Jolibois has admitted to buying oil from "non-governmental organisations," notably local militant groups, in violation of the EU embargo declared in 2011.

Pescheux has meanwhile admitted Lafarge paid up to $100,000 (84,000 euros) a month to Syrian tycoon Firas Tlass, a former minority shareholder who gave cash to armed factions in order to keep the factory open.

Daesh would have received around $20,000, Pescheux estimated.

The three are the first to be detained in the probe by French anti-terror and financial crimes judges, who are also looking at whether Lafarge took adequate measures to protect Syrian employees.

Local staff stayed on site while executives fled Damascus for the safety of Cairo in summer 2011. Other foreign workers were evacuated in the months that followed.

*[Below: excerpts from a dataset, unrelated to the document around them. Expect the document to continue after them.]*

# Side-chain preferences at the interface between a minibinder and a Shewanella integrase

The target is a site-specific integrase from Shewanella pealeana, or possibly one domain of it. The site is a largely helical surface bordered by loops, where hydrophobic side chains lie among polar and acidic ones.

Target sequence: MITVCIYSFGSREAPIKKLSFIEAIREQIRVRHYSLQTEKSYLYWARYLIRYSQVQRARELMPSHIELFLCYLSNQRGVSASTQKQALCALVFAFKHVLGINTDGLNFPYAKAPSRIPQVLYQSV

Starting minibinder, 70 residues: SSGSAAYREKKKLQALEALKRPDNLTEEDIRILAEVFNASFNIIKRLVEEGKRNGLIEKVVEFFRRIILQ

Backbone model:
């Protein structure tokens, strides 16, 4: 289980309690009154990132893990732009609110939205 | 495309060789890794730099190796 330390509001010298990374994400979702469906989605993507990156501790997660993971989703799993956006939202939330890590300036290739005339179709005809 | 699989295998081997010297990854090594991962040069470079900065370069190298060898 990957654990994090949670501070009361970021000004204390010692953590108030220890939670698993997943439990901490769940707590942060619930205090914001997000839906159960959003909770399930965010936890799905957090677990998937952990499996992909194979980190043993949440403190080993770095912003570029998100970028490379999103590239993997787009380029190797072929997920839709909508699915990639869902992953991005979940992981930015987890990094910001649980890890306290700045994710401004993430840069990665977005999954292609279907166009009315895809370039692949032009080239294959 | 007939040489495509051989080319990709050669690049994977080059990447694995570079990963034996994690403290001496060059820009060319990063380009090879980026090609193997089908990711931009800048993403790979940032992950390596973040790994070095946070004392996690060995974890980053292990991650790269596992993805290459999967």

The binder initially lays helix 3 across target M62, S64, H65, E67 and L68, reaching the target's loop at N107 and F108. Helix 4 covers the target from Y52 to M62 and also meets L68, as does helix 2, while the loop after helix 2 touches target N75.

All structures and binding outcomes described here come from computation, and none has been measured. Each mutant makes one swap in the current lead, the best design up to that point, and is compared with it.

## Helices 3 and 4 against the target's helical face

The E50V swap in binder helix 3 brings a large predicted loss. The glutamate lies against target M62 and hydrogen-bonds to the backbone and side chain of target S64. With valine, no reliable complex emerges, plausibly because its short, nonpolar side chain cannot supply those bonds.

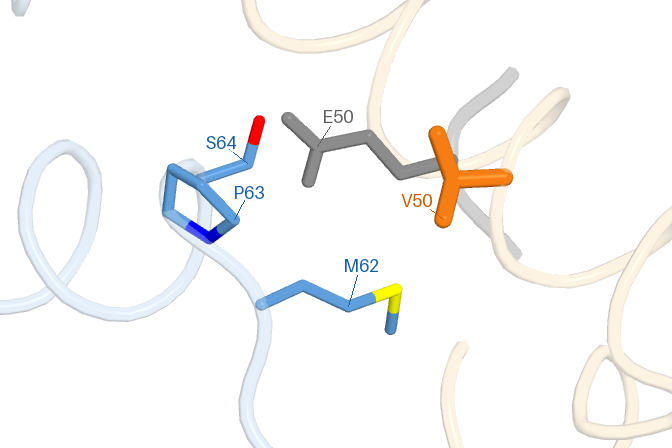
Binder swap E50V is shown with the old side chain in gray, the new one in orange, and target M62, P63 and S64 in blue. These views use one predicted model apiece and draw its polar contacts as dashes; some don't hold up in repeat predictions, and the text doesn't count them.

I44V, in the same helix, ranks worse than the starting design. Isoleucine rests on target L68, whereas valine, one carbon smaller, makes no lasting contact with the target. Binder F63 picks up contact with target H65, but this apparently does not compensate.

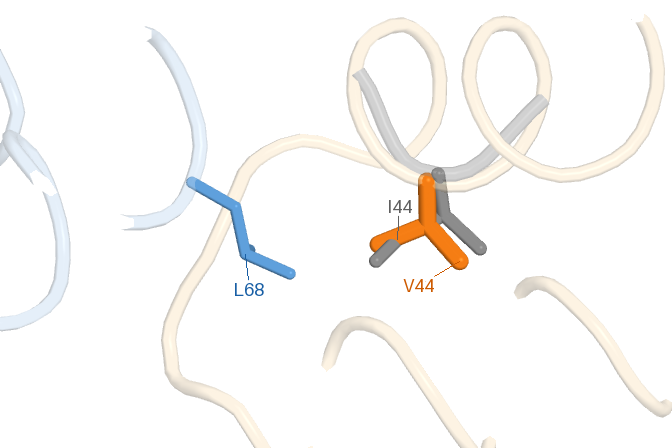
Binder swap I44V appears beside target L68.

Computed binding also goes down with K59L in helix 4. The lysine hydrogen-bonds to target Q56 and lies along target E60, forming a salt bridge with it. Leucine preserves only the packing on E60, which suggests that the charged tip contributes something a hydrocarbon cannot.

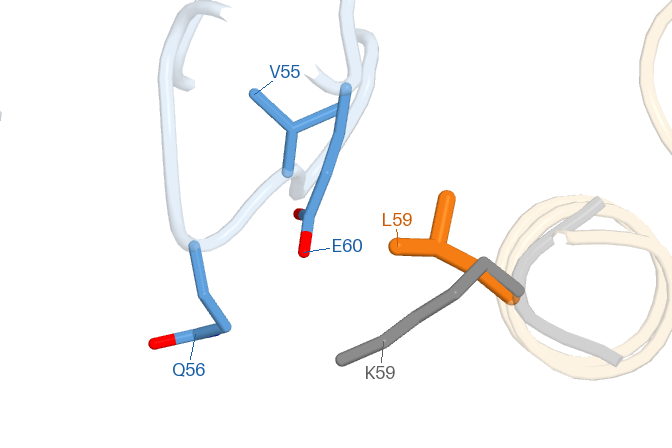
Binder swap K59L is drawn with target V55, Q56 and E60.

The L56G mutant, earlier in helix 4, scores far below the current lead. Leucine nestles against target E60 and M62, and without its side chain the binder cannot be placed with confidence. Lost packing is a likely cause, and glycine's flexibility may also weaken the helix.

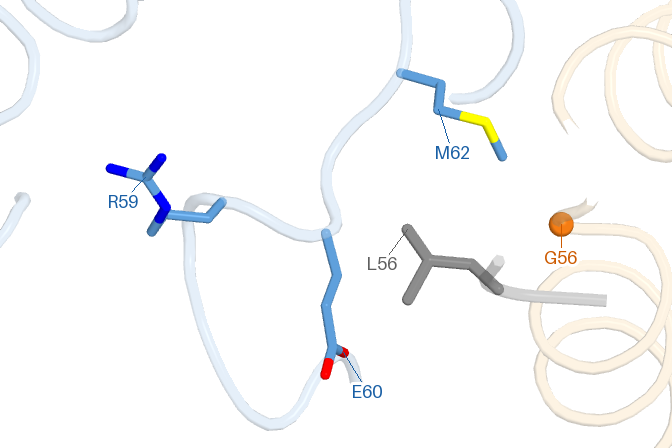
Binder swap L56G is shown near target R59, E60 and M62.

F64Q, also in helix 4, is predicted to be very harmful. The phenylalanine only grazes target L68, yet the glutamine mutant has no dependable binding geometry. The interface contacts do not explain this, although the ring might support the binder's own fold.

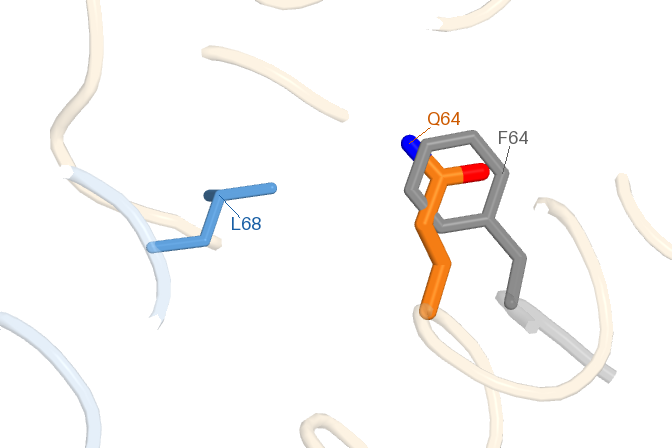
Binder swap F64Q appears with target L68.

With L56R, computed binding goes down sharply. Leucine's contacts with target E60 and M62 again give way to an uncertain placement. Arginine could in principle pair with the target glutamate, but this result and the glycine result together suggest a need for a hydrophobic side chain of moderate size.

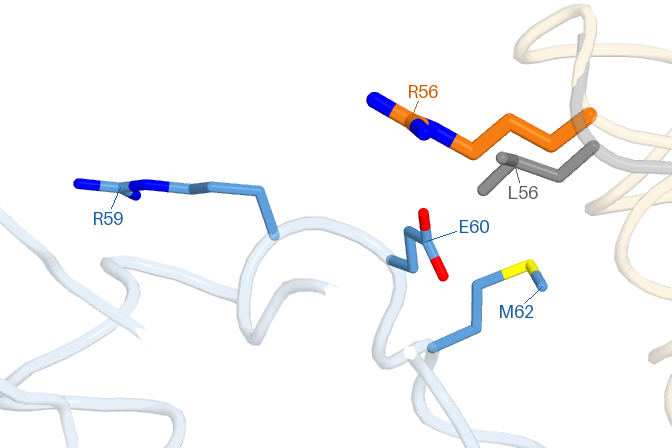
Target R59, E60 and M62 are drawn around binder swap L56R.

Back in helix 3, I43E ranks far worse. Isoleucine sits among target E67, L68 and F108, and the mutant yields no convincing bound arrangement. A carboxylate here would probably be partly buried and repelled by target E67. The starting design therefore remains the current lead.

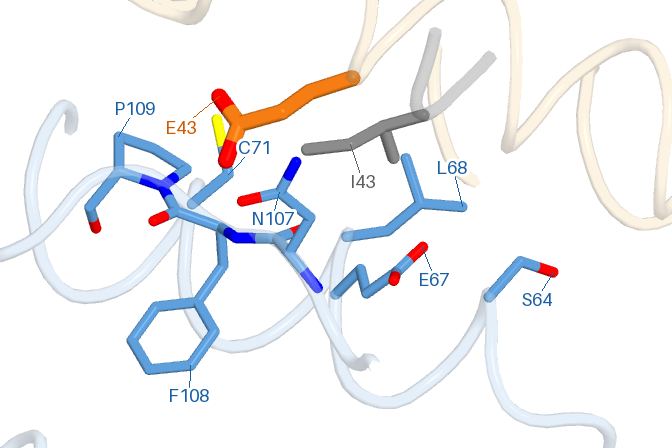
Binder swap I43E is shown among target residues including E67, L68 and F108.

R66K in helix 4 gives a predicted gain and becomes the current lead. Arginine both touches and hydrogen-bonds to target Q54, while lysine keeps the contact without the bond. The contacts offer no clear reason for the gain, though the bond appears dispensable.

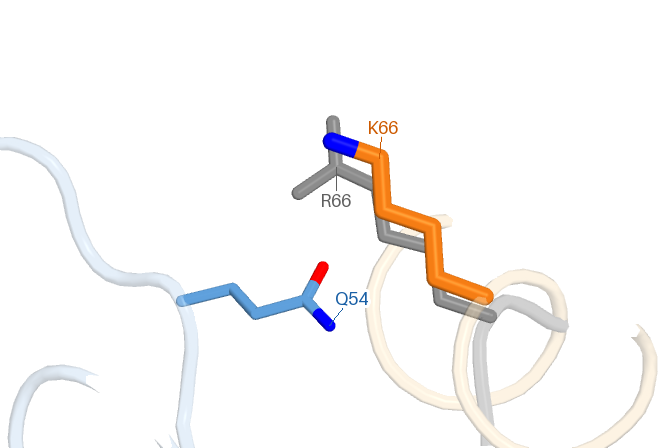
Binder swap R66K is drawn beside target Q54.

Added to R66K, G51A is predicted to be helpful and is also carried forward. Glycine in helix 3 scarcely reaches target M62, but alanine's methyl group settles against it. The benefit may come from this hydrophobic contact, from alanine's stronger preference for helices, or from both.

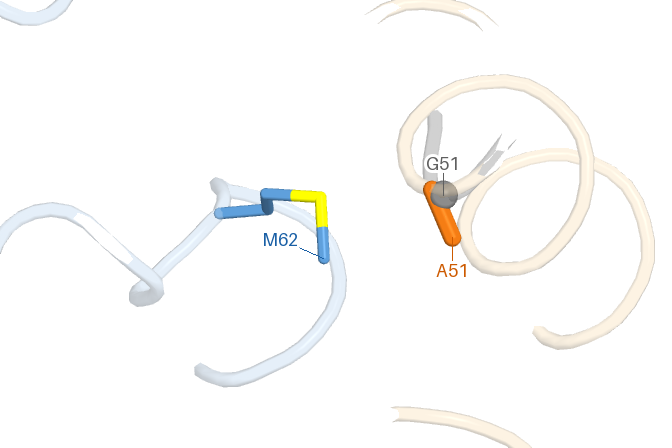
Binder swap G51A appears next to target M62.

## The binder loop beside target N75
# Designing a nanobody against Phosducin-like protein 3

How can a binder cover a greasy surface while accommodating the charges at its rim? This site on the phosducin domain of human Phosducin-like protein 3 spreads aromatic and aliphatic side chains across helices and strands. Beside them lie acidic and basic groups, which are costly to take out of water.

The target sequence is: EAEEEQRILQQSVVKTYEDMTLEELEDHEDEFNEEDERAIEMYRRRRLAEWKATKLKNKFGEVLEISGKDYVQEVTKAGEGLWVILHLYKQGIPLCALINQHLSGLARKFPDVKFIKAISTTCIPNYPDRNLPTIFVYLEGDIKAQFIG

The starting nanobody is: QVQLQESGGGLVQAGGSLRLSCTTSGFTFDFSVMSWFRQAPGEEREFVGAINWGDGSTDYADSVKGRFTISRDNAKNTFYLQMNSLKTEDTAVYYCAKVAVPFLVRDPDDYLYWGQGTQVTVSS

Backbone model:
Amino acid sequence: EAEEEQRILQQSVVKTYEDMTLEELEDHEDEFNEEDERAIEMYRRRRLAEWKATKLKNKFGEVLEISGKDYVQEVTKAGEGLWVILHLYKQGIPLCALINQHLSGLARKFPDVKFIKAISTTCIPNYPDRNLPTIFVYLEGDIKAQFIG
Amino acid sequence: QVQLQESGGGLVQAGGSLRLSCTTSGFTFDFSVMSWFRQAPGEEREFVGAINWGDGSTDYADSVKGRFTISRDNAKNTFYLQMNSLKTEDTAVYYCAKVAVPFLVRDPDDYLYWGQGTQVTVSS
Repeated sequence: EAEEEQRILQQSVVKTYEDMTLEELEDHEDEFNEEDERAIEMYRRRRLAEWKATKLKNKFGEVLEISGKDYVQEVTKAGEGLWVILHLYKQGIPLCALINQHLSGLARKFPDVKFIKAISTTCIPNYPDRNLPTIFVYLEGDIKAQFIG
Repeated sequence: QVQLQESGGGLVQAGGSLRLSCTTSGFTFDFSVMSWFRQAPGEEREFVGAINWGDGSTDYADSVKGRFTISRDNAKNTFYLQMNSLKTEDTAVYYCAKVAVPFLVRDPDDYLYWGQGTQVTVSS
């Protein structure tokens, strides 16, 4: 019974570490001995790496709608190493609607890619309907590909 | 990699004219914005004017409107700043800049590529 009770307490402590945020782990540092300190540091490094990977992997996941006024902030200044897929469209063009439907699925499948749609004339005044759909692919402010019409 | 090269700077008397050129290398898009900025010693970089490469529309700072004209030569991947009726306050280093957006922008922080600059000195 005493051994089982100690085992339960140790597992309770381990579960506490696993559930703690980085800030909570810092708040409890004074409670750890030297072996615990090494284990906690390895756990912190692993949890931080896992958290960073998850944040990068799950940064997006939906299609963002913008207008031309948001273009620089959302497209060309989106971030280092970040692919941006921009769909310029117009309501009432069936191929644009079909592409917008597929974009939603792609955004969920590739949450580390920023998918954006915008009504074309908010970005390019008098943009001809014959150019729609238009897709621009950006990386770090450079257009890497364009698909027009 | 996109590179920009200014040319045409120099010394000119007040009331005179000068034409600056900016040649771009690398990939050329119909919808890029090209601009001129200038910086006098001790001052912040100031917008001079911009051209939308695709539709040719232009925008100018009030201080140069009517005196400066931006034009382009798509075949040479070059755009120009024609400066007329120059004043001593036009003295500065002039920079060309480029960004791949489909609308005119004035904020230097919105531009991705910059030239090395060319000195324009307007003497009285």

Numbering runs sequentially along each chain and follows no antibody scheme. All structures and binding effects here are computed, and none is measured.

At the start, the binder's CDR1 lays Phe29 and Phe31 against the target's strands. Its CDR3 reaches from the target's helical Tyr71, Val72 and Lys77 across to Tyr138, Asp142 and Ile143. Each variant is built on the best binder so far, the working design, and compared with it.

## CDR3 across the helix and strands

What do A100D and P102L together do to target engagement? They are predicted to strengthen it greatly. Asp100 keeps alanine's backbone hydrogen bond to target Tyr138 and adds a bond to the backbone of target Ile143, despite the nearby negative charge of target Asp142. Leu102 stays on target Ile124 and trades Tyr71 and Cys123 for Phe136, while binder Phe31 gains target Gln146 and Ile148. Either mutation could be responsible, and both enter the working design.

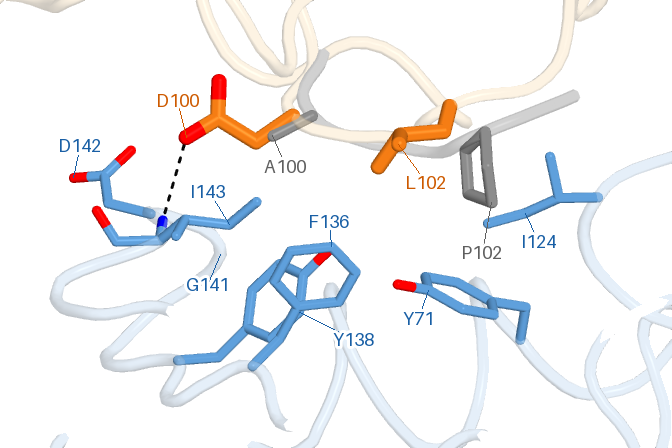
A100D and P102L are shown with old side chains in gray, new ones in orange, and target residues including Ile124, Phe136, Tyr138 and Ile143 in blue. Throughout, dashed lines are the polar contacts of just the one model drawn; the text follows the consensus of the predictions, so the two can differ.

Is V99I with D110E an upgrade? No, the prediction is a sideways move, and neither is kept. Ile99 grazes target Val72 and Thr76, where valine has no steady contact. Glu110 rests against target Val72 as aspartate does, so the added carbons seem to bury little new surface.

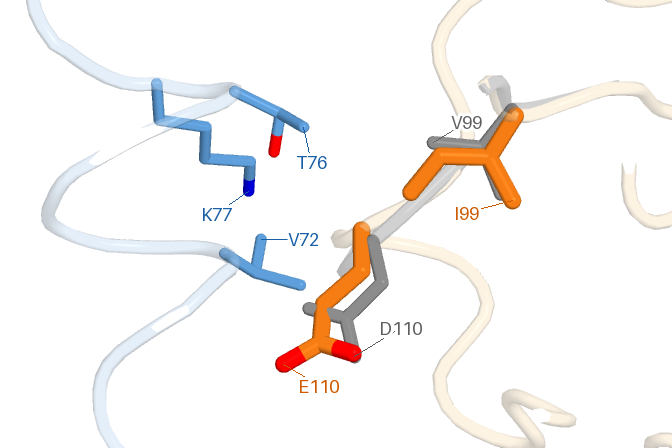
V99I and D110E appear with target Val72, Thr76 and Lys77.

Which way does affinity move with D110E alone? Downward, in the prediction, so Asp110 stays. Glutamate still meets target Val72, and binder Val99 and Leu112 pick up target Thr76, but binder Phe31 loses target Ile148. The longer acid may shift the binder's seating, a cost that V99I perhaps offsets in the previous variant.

Lafarge, which merged in 2015 with Swiss building supplies company Holcim, hung on in Syria for two years after most French companies had left as Daesh made major territorial gains.

Daesh, who have since lost huge swathes of territory in international military offensives, eventually took over the Jalabiya plant in September 2014.

The Lafarge investigation has gained pace in recent weeks, with police carrying out an extensive search at the company's Paris headquarters in November.

Three former Syrian employees were also flown out from Syria to give evidence in late September.